In the copy you make, keep each entry exactly as it is and leave out all images.

Source data:
-*-*-

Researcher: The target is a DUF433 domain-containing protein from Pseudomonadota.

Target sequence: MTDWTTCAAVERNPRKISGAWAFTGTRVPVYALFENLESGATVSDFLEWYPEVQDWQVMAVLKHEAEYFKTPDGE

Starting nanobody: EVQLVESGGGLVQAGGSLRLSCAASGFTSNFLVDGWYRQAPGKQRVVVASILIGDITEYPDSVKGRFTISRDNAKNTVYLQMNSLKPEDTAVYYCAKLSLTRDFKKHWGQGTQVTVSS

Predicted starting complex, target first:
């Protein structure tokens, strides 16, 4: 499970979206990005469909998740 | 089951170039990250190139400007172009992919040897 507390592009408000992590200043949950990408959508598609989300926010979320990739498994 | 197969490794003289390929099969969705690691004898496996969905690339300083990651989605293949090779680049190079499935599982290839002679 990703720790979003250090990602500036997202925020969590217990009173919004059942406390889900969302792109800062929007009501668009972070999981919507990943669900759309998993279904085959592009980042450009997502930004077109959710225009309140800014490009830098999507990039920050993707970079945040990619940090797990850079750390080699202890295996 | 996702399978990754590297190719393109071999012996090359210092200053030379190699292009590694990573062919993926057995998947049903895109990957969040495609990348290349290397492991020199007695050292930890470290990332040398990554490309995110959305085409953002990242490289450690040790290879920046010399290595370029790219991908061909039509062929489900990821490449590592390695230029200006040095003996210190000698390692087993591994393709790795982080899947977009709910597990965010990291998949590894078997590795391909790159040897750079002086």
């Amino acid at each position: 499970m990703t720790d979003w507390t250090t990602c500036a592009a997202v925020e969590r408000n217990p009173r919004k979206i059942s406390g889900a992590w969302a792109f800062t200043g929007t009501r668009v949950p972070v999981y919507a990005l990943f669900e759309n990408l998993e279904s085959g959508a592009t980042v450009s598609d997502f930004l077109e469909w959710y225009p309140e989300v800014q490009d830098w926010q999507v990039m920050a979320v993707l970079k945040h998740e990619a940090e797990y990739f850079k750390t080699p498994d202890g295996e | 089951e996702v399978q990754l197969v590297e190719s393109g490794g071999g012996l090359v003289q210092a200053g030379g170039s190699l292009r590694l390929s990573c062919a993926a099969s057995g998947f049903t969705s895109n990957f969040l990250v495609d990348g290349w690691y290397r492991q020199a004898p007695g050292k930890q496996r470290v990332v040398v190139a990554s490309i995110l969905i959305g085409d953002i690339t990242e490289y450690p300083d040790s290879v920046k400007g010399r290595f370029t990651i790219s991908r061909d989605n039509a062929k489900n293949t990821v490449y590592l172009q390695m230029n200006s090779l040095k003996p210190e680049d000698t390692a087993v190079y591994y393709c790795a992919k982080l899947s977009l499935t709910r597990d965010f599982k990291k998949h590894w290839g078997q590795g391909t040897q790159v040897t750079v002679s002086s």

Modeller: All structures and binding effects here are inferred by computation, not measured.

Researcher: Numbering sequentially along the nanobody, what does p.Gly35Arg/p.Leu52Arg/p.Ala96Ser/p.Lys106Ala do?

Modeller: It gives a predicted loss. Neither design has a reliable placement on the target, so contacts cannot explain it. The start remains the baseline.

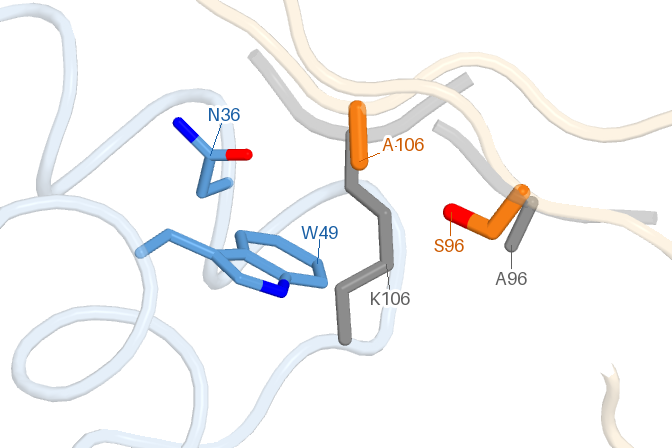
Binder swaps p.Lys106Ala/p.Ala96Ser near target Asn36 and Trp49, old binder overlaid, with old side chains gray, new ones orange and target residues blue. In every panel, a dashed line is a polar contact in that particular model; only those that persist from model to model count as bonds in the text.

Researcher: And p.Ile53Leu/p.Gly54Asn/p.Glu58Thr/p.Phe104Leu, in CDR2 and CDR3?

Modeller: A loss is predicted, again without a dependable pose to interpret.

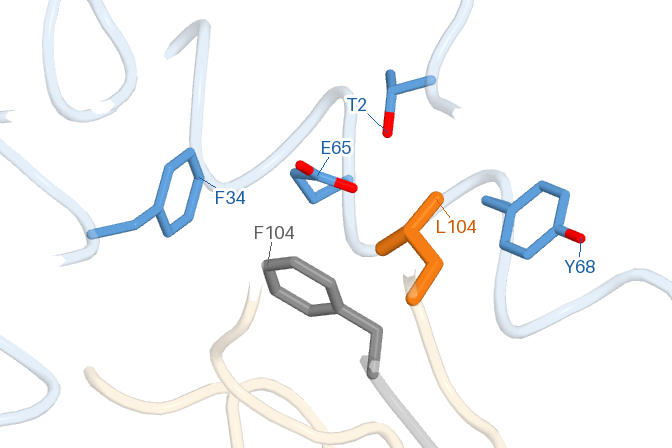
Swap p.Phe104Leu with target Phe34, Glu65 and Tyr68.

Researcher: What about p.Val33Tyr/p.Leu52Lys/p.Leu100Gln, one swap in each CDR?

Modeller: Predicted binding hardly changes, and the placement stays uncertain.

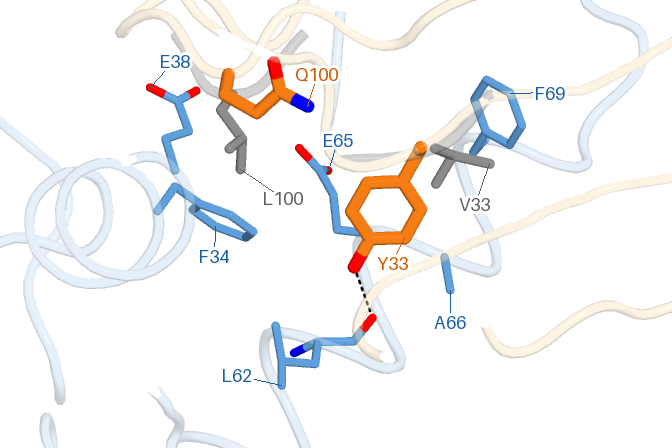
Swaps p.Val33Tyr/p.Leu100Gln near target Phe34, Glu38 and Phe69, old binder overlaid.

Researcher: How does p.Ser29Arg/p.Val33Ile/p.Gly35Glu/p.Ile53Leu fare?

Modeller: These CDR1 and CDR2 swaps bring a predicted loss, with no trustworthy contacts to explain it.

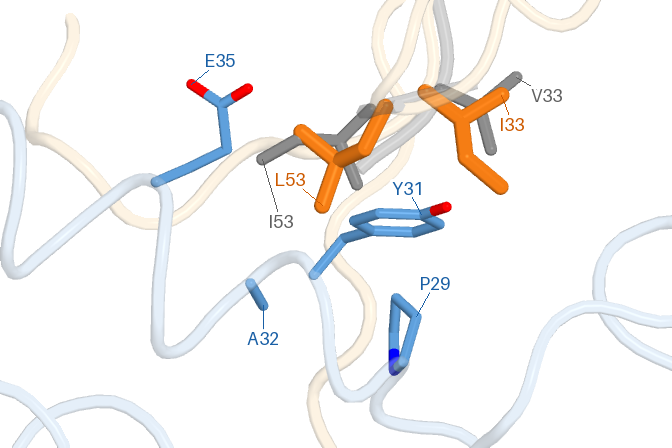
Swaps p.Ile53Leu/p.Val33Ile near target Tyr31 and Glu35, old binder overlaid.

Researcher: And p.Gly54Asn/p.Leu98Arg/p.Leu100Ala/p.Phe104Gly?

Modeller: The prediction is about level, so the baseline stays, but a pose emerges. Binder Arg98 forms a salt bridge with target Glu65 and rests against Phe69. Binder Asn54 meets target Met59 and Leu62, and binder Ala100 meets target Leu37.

-*-*-

**Result below**.
Researcher: The target is a DUF433 domain-containing protein from Pseudomonadota.

Target sequence: MTDWTTCAAVERNPRKISGAWAFTGTRVPVYALFENLESGATVSDFLEWYPEVQDWQVMAVLKHEAEYFKTPDGE

Starting nanobody: EVQLVESGGGLVQAGGSLRLSCAASGFTSNFLVDGWYRQAPGKQRVVVASILIGDITEYPDSVKGRFTISRDNAKNTVYLQMNSLKPEDTAVYYCAKLSLTRDFKKHWGQGTQVTVSS

Predicted starting complex, target first:
């Protein structure tokens, strides 16, 4: 499970979206990005469909998740 | 089951170039990250190139400007172009992919040897 507390592009408000992590200043949950990408959508598609989300926010979320990739498994 | 197969490794003289390929099969969705690691004898496996969905690339300083990651989605293949090779680049190079499935599982290839002679 990703720790979003250090990602500036997202925020969590217990009173919004059942406390889900969302792109800062929007009501668009972070999981919507990943669900759309998993279904085959592009980042450009997502930004077109959710225009309140800014490009830098999507990039920050993707970079945040990619940090797990850079750390080699202890295996 | 996702399978990754590297190719393109071999012996090359210092200053030379190699292009590694990573062919993926057995998947049903895109990957969040495609990348290349290397492991020199007695050292930890470290990332040398990554490309995110959305085409953002990242490289450690040790290879920046010399290595370029790219991908061909039509062929489900990821490449590592390695230029200006040095003996210190000698390692087993591994393709790795982080899947977009709910597990965010990291998949590894078997590795391909790159040897750079002086």
């Amino acid at each position: 499970m990703t720790d979003w507390t250090t990602c500036a592009a997202v925020e969590r408000n217990p009173r919004k979206i059942s406390g889900a992590w969302a792109f800062t200043g929007t009501r668009v949950p972070v999981y919507a990005l990943f669900e759309n990408l998993e279904s085959g959508a592009t980042v450009s598609d997502f930004l077109e469909w959710y225009p309140e989300v800014q490009d830098w926010q999507v990039m920050a979320v993707l970079k945040h998740e990619a940090e797990y990739f850079k750390t080699p498994d202890g295996e | 089951e996702v399978q990754l197969v590297e190719s393109g490794g071999g012996l090359v003289q210092a200053g030379g170039s190699l292009r590694l390929s990573c062919a993926a099969s057995g998947f049903t969705s895109n990957f969040l990250v495609d990348g290349w690691y290397r492991q020199a004898p007695g050292k930890q496996r470290v990332v040398v190139a990554s490309i995110l969905i959305g085409d953002i690339t990242e490289y450690p300083d040790s290879v920046k400007g010399r290595f370029t990651i790219s991908r061909d989605n039509a062929k489900n293949t990821v490449y590592l172009q390695m230029n200006s090779l040095k003996p210190e680049d000698t390692a087993v190079y591994y393709c790795a992919k982080l899947s977009l499935t709910r597990d965010f599982k990291k998949h590894w290839g078997q590795g391909t040897q790159v040897t750079v002679s002086s």

Modeller: All structures and binding effects here are inferred by computation, not measured.

Researcher: Numbering sequentially along the nanobody, what does p.Gly35Arg/p.Leu52Arg/p.Ala96Ser/p.Lys106Ala do?

Modeller: It gives a predicted loss. Neither design has a reliable placement on the target, so contacts cannot explain it. The start remains the baseline.

Binder swaps p.Lys106Ala/p.Ala96Ser near target Asn36 and Trp49, old binder overlaid, with old side chains gray, new ones orange and target residues blue. In every panel, a dashed line is a polar contact in that particular model; only those that persist from model to model count as bonds in the text.

Researcher: And p.Ile53Leu/p.Gly54Asn/p.Glu58Thr/p.Phe104Leu, in CDR2 and CDR3?

Modeller: A loss is predicted, again without a dependable pose to interpret.

Swap p.Phe104Leu with target Phe34, Glu65 and Tyr68.

Researcher: What about p.Val33Tyr/p.Leu52Lys/p.Leu100Gln, one swap in each CDR?

Modeller: Predicted binding hardly changes, and the placement stays uncertain.

Swaps p.Val33Tyr/p.Leu100Gln near target Phe34, Glu38 and Phe69, old binder overlaid.

Researcher: How does p.Ser29Arg/p.Val33Ile/p.Gly35Glu/p.Ile53Leu fare?

Modeller: These CDR1 and CDR2 swaps bring a predicted loss, with no trustworthy contacts to explain it.

Swaps p.Ile53Leu/p.Val33Ile near target Tyr31 and Glu35, old binder overlaid.

Researcher: And p.Gly54Asn/p.Leu98Arg/p.Leu100Ala/p.Phe104Gly?

Modeller: The prediction is about level, so the baseline stays, but a pose emerges. Binder Arg98 forms a salt bridge with target Glu65 and rests against Phe69. Binder Asn54 meets target Met59 and Leu62, and binder Ala100 meets target Leu37.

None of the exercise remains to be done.